_Directions for this task:_
The task calls for each line of the records below in which the word "measured" appears.

_Recorded data:_
--------------------------------------------------
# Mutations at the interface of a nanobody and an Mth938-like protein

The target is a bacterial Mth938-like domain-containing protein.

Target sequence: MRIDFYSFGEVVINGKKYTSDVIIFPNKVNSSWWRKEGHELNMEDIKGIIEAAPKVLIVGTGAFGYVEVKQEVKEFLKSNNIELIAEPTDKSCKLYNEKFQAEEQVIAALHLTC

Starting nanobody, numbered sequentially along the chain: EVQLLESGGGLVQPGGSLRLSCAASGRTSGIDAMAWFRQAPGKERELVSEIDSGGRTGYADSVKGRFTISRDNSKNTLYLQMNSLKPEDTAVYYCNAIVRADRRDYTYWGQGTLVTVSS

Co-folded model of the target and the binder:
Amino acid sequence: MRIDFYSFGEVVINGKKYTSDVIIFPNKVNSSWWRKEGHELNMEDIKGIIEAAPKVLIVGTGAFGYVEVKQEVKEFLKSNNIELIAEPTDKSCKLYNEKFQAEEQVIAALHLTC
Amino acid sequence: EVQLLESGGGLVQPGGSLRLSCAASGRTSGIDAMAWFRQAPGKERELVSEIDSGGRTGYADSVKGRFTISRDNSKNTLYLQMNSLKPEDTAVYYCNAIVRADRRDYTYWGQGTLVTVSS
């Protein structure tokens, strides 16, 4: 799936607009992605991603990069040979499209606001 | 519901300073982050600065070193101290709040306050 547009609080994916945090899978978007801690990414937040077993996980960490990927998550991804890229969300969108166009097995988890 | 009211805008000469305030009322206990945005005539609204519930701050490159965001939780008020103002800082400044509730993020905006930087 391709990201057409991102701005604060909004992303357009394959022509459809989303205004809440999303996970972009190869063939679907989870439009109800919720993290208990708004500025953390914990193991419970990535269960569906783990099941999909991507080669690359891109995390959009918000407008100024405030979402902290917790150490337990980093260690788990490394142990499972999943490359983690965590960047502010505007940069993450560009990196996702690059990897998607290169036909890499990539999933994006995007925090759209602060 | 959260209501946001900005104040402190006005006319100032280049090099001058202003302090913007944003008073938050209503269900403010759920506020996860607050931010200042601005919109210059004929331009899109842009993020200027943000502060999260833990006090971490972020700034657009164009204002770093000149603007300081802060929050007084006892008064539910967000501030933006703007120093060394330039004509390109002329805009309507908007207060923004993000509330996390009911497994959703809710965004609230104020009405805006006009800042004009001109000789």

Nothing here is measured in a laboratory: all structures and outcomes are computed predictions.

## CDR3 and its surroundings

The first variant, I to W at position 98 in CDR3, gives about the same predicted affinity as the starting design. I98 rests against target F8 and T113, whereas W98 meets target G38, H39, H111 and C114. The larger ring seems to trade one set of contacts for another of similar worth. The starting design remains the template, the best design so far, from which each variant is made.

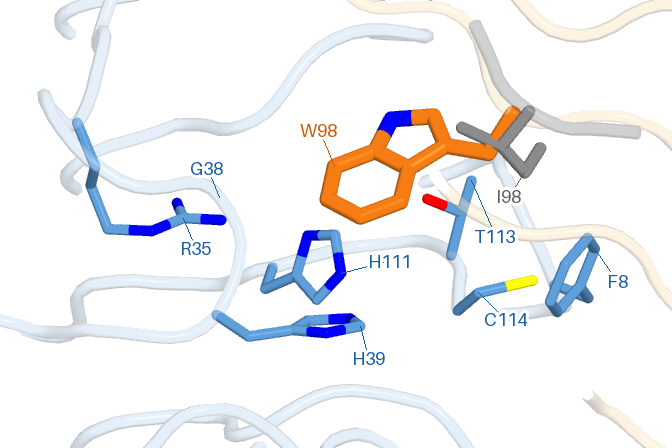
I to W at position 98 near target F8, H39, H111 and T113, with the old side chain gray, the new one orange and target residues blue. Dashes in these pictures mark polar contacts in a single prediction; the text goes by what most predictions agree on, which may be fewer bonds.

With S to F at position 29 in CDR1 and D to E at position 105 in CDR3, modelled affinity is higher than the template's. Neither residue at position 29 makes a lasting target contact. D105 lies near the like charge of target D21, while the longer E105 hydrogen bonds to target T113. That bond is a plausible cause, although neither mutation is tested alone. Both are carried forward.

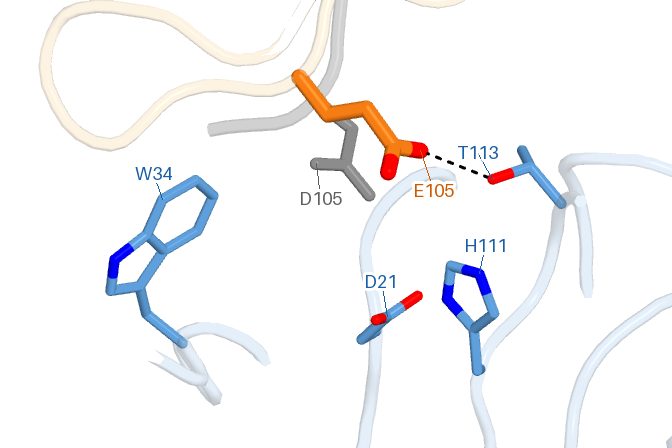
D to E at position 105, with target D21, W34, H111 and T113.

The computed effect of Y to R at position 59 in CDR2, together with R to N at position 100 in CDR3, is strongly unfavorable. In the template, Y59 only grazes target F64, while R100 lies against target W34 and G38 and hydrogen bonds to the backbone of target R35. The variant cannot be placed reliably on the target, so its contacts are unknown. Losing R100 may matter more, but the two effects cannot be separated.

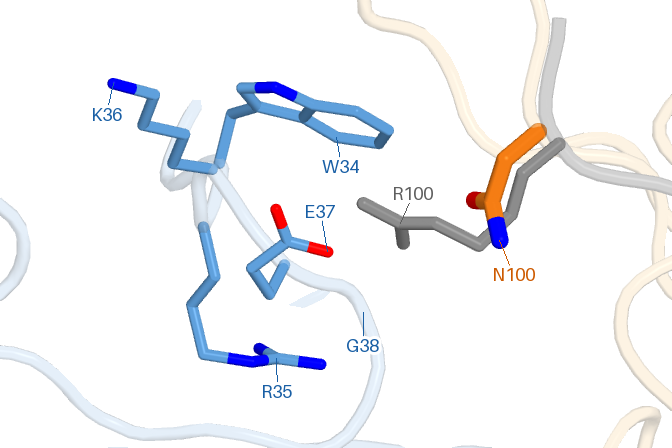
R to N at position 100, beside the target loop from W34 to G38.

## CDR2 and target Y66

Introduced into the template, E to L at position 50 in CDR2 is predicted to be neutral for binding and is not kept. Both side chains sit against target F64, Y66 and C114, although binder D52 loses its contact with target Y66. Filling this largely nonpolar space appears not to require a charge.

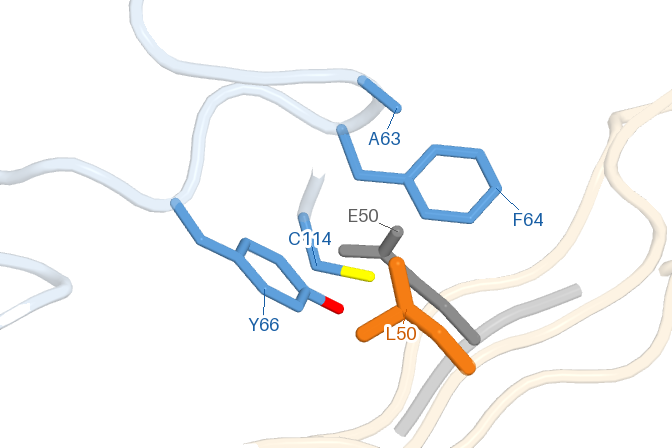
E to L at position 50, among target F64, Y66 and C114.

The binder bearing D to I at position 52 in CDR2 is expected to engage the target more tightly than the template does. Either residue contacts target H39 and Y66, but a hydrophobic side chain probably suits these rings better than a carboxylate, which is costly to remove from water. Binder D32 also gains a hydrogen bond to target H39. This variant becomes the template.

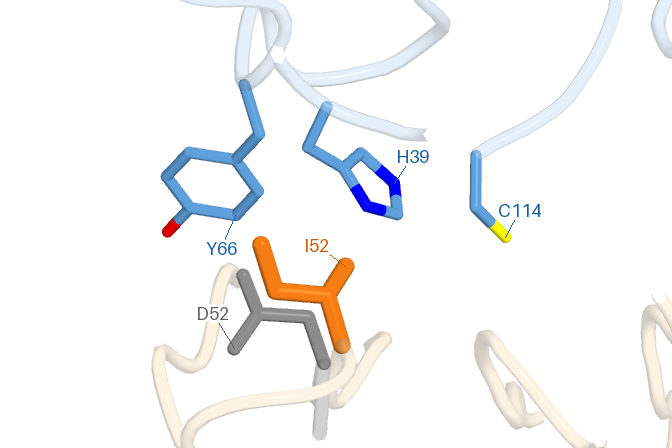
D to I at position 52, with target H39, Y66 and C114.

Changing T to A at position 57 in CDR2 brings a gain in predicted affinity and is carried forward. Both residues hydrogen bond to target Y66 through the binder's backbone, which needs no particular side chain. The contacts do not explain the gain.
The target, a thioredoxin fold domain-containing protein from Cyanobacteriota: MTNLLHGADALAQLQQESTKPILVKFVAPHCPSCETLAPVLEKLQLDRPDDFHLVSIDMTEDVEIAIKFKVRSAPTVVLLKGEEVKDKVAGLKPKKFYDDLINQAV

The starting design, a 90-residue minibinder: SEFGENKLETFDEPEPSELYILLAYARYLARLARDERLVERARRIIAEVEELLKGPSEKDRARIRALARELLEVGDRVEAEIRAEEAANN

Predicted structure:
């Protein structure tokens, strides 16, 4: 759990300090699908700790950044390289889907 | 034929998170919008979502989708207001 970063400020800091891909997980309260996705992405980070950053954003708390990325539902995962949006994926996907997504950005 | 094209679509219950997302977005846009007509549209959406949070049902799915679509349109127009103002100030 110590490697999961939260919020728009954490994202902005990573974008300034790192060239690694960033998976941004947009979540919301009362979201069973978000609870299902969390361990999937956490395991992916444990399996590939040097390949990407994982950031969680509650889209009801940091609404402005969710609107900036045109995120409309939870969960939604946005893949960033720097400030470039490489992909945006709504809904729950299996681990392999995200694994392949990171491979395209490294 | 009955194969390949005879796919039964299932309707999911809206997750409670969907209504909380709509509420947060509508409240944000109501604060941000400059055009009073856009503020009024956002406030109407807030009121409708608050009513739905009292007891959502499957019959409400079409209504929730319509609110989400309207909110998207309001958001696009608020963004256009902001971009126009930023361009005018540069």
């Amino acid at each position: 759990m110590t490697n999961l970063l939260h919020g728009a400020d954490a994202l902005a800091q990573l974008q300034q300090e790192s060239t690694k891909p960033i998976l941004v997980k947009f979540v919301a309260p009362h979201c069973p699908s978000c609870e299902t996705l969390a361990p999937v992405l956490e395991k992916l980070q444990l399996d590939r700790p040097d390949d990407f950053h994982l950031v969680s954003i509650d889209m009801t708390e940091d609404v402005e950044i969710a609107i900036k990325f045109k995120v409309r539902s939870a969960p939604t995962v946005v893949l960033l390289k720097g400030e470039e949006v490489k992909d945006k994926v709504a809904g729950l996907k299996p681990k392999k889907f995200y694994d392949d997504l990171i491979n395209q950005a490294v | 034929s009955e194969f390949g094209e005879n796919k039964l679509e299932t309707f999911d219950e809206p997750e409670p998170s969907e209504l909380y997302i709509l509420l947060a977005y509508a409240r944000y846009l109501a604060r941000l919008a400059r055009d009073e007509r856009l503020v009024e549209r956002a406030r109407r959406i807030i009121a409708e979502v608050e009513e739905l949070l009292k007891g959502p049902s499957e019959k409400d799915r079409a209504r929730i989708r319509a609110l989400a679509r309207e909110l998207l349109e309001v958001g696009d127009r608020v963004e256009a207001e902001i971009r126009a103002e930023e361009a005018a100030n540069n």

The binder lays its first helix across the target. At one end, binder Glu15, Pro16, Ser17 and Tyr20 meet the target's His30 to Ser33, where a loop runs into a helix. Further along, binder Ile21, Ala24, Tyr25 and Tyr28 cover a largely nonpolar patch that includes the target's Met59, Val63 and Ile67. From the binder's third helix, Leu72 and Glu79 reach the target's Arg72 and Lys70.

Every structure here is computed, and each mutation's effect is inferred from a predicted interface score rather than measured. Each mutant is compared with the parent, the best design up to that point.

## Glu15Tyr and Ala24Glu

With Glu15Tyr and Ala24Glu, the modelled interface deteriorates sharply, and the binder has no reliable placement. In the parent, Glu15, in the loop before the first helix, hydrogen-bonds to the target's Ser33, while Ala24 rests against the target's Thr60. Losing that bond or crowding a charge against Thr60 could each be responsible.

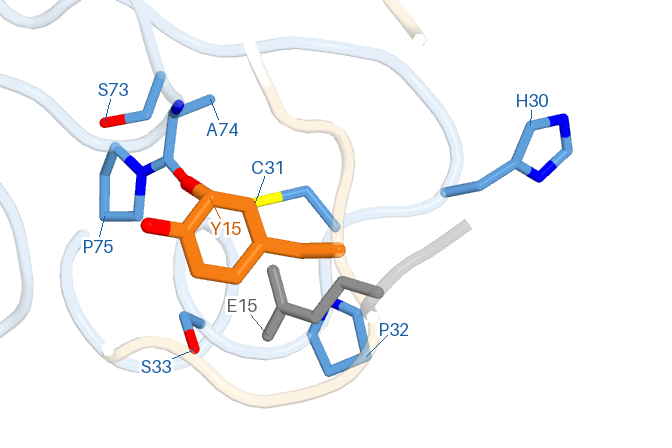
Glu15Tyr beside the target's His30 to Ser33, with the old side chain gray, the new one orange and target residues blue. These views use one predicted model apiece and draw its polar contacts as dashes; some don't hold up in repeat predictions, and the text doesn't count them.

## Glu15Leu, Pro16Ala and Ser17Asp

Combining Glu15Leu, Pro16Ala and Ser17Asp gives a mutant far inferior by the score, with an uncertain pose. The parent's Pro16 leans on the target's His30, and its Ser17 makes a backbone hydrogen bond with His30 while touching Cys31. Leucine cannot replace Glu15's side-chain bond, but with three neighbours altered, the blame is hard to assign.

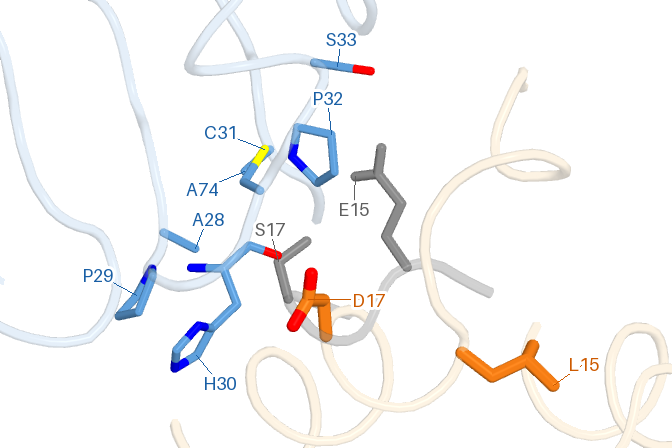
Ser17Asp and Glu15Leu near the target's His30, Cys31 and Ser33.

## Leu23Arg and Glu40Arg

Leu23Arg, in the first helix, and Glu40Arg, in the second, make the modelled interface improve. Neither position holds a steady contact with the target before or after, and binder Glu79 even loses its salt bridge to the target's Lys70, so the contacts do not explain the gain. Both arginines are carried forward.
--------------------------------------------------
_Finished exercise:_
Nothing here is measured in a laboratory: all structures and outcomes are computed predictions.
Every structure here is computed, and each mutation's effect is inferred from a predicted interface score rather than measured. Each mutant is compared with the parent, the best design up to that point.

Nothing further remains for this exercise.